#### EXERCISE DESCRIPTION
Every line below that holds "turn" must be copied.

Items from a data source
+---+

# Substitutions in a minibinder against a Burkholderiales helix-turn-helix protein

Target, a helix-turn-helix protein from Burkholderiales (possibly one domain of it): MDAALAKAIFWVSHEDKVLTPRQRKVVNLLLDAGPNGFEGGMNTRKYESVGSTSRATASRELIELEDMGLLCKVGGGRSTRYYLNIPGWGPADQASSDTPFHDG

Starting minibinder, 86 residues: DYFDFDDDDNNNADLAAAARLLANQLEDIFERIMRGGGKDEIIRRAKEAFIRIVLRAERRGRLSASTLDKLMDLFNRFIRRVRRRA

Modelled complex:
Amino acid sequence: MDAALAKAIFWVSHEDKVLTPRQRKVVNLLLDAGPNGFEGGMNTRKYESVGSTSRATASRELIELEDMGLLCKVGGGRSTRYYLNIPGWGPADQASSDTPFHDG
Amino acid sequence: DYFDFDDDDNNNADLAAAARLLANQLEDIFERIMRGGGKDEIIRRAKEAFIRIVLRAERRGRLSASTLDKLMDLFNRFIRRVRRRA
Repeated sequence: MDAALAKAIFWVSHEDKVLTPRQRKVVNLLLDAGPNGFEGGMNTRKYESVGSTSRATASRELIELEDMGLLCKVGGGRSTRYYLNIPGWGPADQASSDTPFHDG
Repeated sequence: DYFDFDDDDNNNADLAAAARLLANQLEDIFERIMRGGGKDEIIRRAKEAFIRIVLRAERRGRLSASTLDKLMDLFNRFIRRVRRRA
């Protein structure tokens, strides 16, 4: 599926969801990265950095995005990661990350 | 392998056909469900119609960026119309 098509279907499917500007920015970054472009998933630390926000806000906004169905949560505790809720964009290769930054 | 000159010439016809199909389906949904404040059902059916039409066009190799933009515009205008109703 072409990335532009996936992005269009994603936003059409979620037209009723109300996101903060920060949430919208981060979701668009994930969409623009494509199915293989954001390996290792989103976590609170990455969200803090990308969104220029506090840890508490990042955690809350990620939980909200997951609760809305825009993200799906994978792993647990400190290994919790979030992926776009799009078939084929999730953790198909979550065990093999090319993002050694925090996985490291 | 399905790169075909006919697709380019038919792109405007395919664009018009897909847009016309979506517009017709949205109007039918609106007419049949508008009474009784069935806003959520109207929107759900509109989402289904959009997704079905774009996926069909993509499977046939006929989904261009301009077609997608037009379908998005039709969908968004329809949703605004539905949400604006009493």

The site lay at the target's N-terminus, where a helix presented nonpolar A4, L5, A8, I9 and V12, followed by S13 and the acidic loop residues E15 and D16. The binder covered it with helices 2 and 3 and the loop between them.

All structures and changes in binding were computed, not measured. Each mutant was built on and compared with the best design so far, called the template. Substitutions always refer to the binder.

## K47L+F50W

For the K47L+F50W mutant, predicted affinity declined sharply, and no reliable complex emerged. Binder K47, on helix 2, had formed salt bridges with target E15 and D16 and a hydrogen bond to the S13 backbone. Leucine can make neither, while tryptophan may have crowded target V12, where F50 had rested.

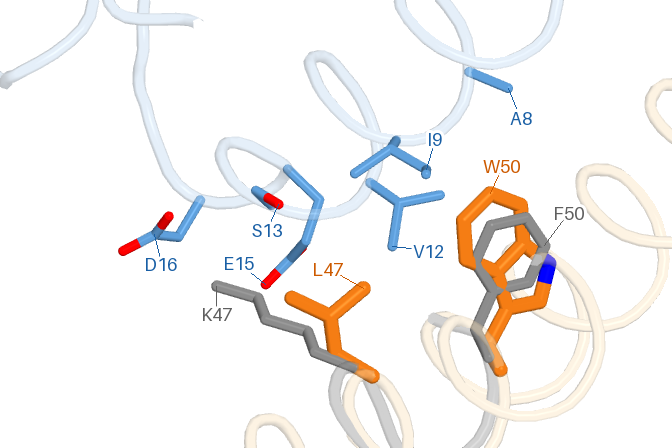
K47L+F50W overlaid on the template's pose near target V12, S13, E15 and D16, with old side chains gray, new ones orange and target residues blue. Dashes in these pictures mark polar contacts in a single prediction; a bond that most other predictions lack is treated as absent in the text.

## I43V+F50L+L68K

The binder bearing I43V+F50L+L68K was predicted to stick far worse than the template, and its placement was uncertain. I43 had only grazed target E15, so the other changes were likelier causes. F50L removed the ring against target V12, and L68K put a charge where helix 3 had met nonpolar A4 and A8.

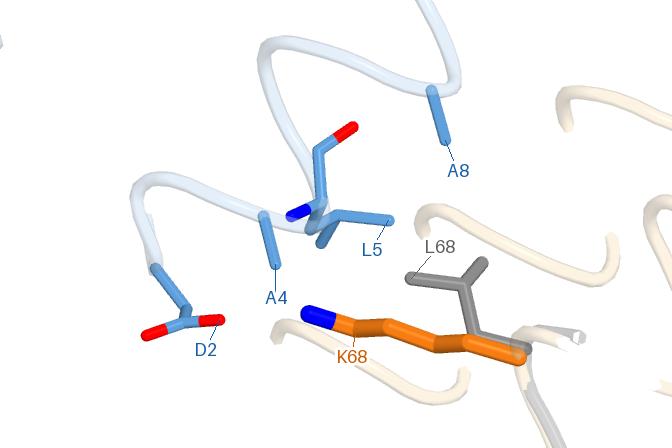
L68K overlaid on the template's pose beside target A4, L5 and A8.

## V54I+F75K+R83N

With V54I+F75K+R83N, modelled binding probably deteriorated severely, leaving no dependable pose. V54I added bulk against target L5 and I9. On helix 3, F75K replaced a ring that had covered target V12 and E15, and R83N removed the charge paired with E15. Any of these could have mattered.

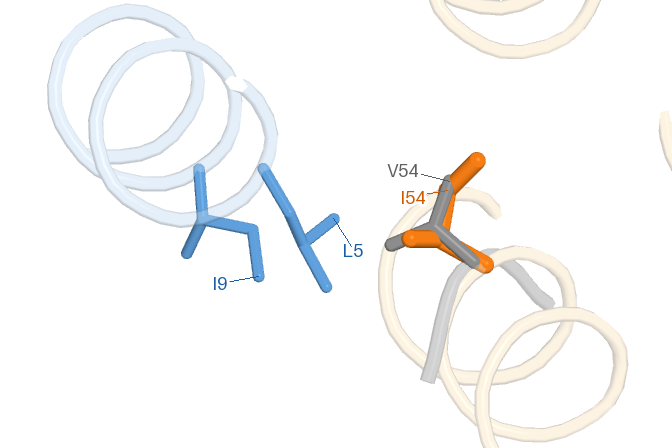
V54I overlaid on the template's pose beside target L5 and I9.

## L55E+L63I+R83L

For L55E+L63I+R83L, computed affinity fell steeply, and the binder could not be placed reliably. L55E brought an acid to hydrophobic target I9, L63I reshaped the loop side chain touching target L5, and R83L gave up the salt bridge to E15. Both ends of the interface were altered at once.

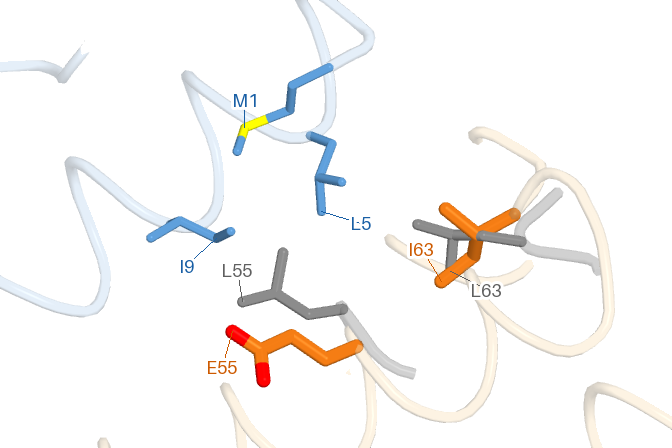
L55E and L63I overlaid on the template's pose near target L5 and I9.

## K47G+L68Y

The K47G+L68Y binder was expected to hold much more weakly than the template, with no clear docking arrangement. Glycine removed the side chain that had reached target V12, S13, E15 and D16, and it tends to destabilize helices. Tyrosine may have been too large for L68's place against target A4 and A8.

+---+

#### EXERCISE SOLUTION
# Substitutions in a minibinder against a Burkholderiales helix-turn-helix protein
Target, a helix-turn-helix protein from Burkholderiales (possibly one domain of it): MDAALAKAIFWVSHEDKVLTPRQRKVVNLLLDAGPNGFEGGMNTRKYESVGSTSRATASRELIELEDMGLLCKVGGGRSTRYYLNIPGWGPADQASSDTPFHDG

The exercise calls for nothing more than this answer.